Un tiers des emplois agricoles
Sur la période considérée, il en ressort que plus d'un quart (270.000 exactement) des saisonniers ont travaillé dans l'agriculture où ils ont représenté un tiers des emplois. Neuf sur dix sont des ouvriers non qualifiés, en proportion beaucoup plus importante que les autres salariés de la filière. Ils sont également souvent plus âgés, ce qui tend à démentir l'image selon laquelle ce type d'emploi serait essentiellement occupé par des étudiants, souligne la Dares.

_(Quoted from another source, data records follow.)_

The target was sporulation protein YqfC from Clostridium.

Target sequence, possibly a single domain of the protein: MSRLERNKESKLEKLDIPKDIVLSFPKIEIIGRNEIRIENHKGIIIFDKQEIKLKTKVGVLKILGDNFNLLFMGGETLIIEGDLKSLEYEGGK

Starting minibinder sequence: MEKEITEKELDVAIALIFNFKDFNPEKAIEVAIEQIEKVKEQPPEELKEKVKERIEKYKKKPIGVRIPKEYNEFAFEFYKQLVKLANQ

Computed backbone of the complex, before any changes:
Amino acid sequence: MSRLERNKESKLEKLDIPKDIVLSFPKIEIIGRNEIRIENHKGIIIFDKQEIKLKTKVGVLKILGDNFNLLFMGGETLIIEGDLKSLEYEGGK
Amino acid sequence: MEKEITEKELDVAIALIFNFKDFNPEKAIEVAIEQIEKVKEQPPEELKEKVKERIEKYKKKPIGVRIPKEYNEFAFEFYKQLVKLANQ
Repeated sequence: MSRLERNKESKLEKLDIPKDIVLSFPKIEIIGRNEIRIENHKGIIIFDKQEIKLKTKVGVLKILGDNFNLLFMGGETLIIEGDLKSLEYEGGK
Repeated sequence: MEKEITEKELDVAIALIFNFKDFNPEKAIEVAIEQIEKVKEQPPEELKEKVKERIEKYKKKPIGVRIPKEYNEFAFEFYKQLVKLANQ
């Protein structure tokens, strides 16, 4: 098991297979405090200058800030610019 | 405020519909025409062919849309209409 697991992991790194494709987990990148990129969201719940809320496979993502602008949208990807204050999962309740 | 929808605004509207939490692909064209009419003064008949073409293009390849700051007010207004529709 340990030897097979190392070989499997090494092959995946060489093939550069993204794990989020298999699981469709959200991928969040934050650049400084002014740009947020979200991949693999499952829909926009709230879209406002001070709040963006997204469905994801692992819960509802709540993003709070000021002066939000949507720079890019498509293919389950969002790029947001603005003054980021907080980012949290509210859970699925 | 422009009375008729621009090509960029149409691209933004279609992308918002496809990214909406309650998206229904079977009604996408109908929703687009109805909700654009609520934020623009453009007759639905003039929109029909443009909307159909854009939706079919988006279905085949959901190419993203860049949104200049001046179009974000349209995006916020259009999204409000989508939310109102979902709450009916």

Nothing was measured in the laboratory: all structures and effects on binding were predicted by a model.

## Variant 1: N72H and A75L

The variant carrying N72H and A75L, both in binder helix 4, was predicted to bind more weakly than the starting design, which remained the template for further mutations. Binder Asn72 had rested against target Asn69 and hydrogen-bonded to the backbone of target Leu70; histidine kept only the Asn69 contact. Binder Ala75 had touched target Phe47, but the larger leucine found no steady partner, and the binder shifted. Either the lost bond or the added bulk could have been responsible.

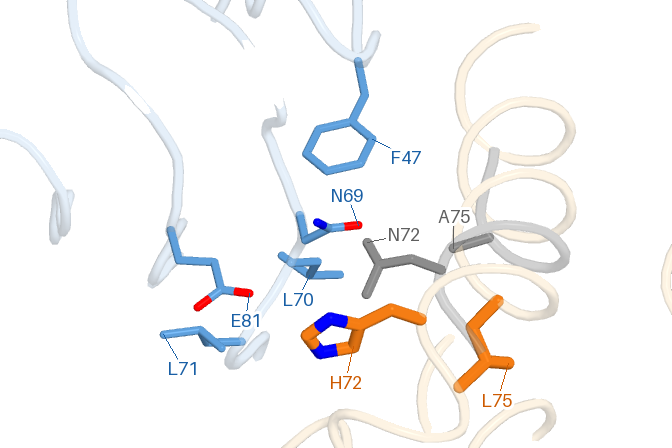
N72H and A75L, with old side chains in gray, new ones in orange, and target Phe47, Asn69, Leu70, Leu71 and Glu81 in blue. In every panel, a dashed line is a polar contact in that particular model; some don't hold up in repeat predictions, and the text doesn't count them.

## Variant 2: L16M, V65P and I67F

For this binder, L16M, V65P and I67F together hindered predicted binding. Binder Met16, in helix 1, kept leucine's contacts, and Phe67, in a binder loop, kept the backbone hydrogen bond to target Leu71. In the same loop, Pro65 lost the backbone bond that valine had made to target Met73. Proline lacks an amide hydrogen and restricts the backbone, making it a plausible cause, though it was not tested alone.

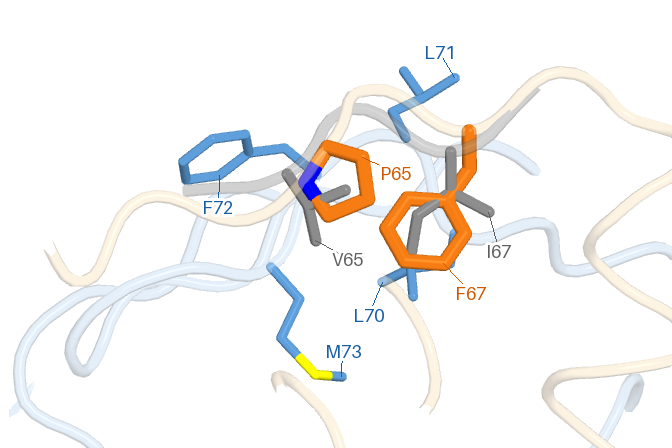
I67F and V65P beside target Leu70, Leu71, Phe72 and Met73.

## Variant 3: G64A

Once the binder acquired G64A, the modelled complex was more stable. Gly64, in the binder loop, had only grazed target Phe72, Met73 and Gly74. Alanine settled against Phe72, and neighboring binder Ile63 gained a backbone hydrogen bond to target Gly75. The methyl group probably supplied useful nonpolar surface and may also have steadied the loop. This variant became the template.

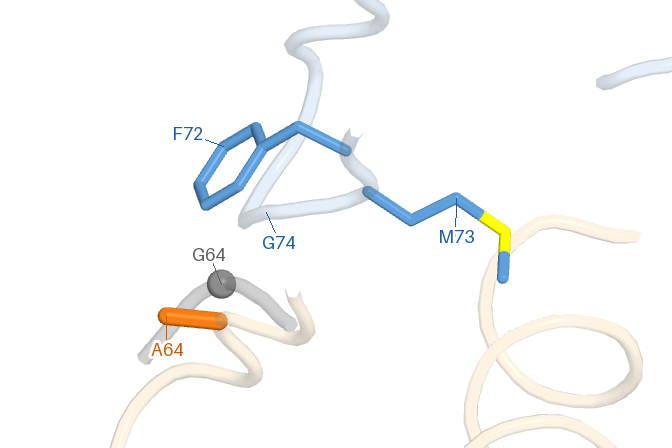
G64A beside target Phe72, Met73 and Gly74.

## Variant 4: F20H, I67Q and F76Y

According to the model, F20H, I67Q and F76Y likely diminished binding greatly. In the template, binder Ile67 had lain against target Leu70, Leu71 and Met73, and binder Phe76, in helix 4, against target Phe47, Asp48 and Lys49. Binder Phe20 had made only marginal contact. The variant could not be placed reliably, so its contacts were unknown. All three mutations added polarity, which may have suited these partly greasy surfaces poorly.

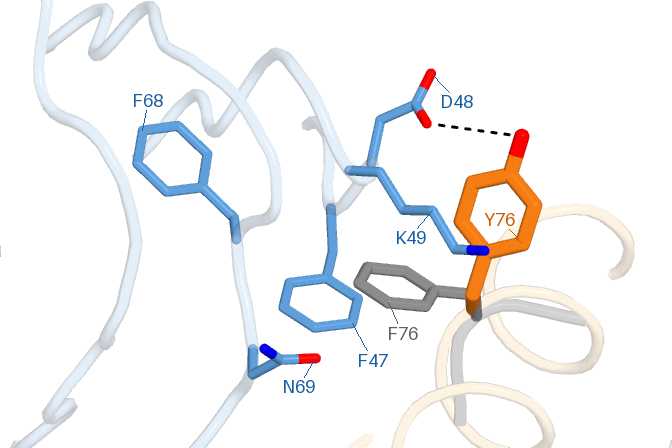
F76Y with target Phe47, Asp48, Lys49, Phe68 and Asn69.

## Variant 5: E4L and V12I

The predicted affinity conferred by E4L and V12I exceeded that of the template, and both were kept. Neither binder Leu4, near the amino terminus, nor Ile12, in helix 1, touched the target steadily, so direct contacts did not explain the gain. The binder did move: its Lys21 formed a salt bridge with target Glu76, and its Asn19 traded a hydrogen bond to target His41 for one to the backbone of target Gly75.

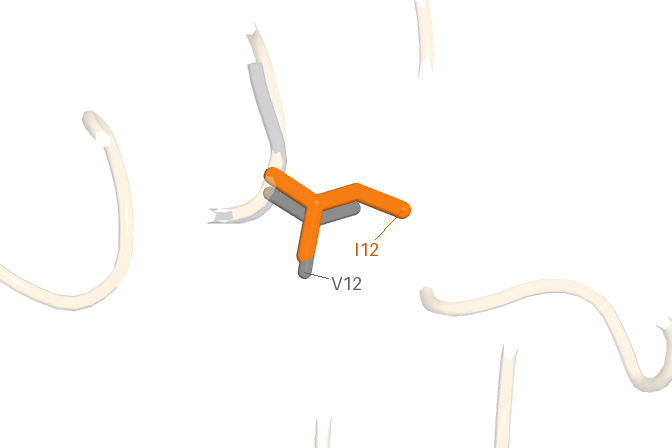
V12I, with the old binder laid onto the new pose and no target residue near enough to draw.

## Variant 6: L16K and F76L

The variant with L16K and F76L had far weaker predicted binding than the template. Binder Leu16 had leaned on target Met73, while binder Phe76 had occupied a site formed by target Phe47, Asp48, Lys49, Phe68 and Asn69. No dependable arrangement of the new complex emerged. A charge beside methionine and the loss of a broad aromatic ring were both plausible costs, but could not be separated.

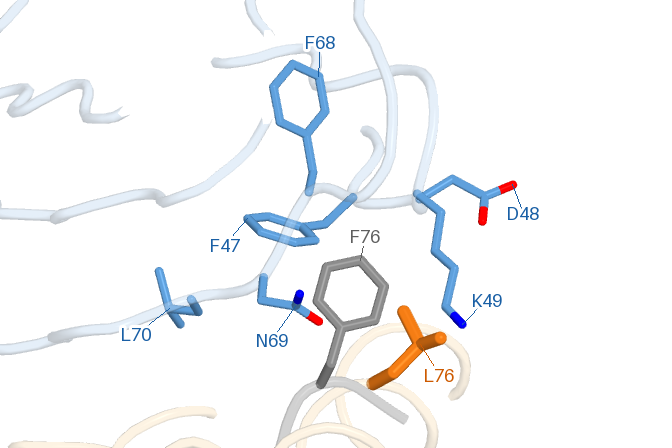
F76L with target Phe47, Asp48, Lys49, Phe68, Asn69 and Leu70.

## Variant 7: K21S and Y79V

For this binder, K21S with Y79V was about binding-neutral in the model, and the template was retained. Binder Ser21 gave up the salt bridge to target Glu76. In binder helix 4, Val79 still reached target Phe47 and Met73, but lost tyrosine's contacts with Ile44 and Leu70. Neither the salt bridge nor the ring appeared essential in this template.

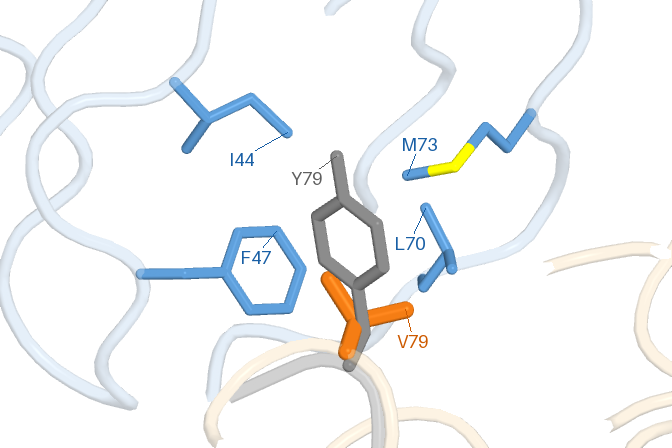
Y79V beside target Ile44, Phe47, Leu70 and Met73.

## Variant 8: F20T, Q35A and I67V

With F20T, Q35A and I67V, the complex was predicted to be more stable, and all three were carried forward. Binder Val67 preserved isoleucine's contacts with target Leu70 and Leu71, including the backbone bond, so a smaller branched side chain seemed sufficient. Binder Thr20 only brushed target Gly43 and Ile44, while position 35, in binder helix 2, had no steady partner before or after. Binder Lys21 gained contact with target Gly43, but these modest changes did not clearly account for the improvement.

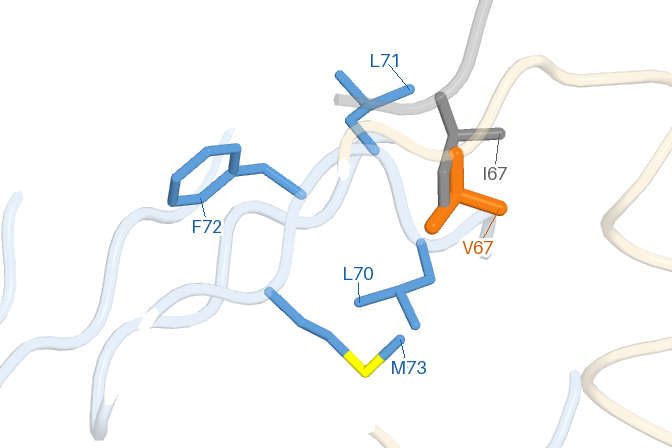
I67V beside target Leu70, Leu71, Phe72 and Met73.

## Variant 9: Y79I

Les autres saisonniers se retrouvent particulièrement dans la restauration (200.000), l'hébergement (180.000) et le divertissement (140.000), principalement sur les lieux de vacances. Ils sont plus jeunes - 31 ans en moyenne contre 36 ans dans l'agriculture. La parité y est plus prononcée et leurs catégories socioprofessionnelles sont plus diversifiées (53 % sont employés, 14 % ouvriers non qualifiés et 10 % exercent des professions intermédiaires).
67 jours en moyenne
Pour la plupart d'entre eux, les saisonniers travaillent donc logiquement près des côtes, dans les grands vignobles ou en zone de montagne, selon les saisons. A raison de 1,7 contrat en moyenne par personne. Toutes filières confondues, ces contrats ont été conclus pour une durée de 67 jours en moyenne, soit environ deux mois. Ils « sont donc plus longs que les autres contrats temporaires », d'un demi-mois précisément, selon la Dares.
Toujours en moyenne, les saisonniers ont travaillé six mois sur les douze de la période étudiée : à peu près à parité entre activité saisonnière ou non saisonnière. La moyenne cache d'importantes différences : près d'un sur deux (45 %) n'a été que saisonnier.
« Un choix par défaut »
Pour quel salaire ? Avec quelle ancienneté dans la pratique de l'emploi saisonnier ? L'étude ne permet pas de le savoir, faute de recul. Nicolas Roux, sociologue, maître de conférences à l'université de Reims Champagne Ardennes, qui a étudié une population restreinte de saisonniers agricols en Languedoc-Roussillon en 2011 et 2013, apporte quelques éléments de réponse.
« C'est à chaque fois un choix par défaut à l'origine », a-t-il constaté. Les jeunes arrivent à s'en accommoder temporairement, mais plus on avance en âge, plus les aspects négatifs de la condition de saisonnier prennent le dessus. « La loi El Khomri encadre davantage le contrat saisonnier avec, notamment, une clause de reconduction automatique du contrat sous conditions. Mais sans que l'on sache dans quelle mesure c'est appliqué », poursuit le chercheur.